Here’s one of the key problems in the debate about energy and global warming. Many, if not most, of the commentators are ignoring the dynamics of global change. The fundamental issue is that global climate change and global energy use are massive, huge, enormous–whatever ultimate adjectives you can think of. And what is a prime characteristic of massive, huge, enormous things?
It is very hard to change their courses. They have enormous inertia. As Isaac Newton said in the 17th century about the dynamics of motion (Newton’s First Law):Â Every object in a state of uniform motion tends to remain in that state of motion unless an external force is applied to it. In the case of global warming the human race has steadily been forcing the atmosphere to change since the Industrial Revolution. The warming force is the heat retained as a result of the CO2 and methane we have been pouring into the air all those years. As we are beginning to notice, the atmosphere is now moving right along, heatwise. Atmospheric change now has substantial momentum, according to most knowledgeable environmental scientists, although they differ on the extent of human influence.

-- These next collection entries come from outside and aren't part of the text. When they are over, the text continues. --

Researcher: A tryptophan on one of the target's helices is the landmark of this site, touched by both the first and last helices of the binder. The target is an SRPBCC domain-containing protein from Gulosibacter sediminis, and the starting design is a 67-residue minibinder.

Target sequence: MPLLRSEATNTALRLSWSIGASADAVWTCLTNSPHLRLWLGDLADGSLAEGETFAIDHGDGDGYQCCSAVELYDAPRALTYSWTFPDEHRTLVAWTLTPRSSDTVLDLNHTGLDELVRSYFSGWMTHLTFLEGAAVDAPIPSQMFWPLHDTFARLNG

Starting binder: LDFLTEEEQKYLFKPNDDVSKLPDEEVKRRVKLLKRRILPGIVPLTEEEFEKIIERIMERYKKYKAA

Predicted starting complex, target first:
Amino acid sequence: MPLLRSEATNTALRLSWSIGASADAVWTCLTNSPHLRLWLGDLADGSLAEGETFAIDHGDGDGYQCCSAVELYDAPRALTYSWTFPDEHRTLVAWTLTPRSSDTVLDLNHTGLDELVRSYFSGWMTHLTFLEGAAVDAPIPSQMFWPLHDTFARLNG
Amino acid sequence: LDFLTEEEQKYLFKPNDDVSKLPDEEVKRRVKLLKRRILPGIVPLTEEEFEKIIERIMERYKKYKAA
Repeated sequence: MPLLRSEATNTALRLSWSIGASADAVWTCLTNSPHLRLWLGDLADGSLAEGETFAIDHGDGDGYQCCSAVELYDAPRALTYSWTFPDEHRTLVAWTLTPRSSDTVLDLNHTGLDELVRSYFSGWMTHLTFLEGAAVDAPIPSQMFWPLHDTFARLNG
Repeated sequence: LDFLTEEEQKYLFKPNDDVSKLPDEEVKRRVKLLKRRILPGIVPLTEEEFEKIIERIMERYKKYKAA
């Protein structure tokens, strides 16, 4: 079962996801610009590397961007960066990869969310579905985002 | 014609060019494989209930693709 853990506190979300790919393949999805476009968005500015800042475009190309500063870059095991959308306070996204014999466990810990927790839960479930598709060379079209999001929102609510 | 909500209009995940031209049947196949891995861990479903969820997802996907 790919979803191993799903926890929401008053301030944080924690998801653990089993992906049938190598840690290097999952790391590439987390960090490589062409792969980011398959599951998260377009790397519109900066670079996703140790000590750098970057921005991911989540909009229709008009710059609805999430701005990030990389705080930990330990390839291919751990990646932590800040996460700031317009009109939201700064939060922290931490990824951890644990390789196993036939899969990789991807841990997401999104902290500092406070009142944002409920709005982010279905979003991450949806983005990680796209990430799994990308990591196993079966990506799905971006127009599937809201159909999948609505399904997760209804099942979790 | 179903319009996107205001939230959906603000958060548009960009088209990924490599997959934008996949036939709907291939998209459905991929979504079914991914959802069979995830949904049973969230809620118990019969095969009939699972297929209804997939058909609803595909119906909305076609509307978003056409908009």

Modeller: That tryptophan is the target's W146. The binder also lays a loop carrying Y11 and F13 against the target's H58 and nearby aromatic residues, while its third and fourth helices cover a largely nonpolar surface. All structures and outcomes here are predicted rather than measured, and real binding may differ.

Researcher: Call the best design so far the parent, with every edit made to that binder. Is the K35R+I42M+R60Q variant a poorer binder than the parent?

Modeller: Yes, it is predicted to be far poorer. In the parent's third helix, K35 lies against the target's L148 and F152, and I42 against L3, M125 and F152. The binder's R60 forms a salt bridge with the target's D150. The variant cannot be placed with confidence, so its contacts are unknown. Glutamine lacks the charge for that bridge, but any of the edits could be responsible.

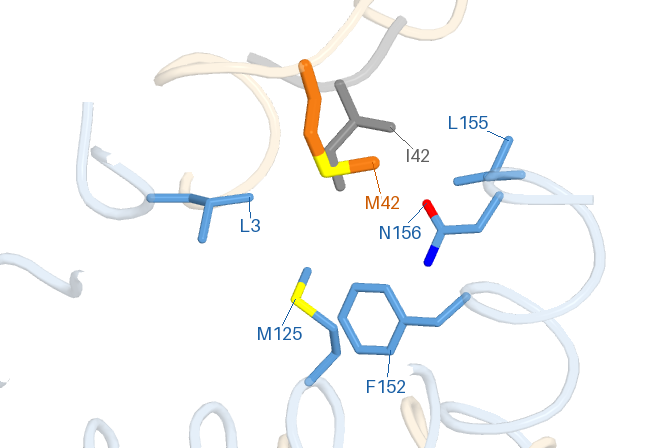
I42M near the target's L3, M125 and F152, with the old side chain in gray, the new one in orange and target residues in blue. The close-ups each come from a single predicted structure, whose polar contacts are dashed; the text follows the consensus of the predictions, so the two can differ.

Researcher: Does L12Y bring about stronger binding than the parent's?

As Paul Krugman put in in his New York Times column on 1 August 2008:
It’s true that scientists don’t know exactly how much world temperatures will rise if we persist with business as usual. But that uncertainty is actually what makes action so urgent. While there’s a chance that we’ll act against global warming only to find that the danger was overstated, there’s also a chance that we’ll fail to act only to find that the results of inaction were catastrophic. Which risk would you rather run?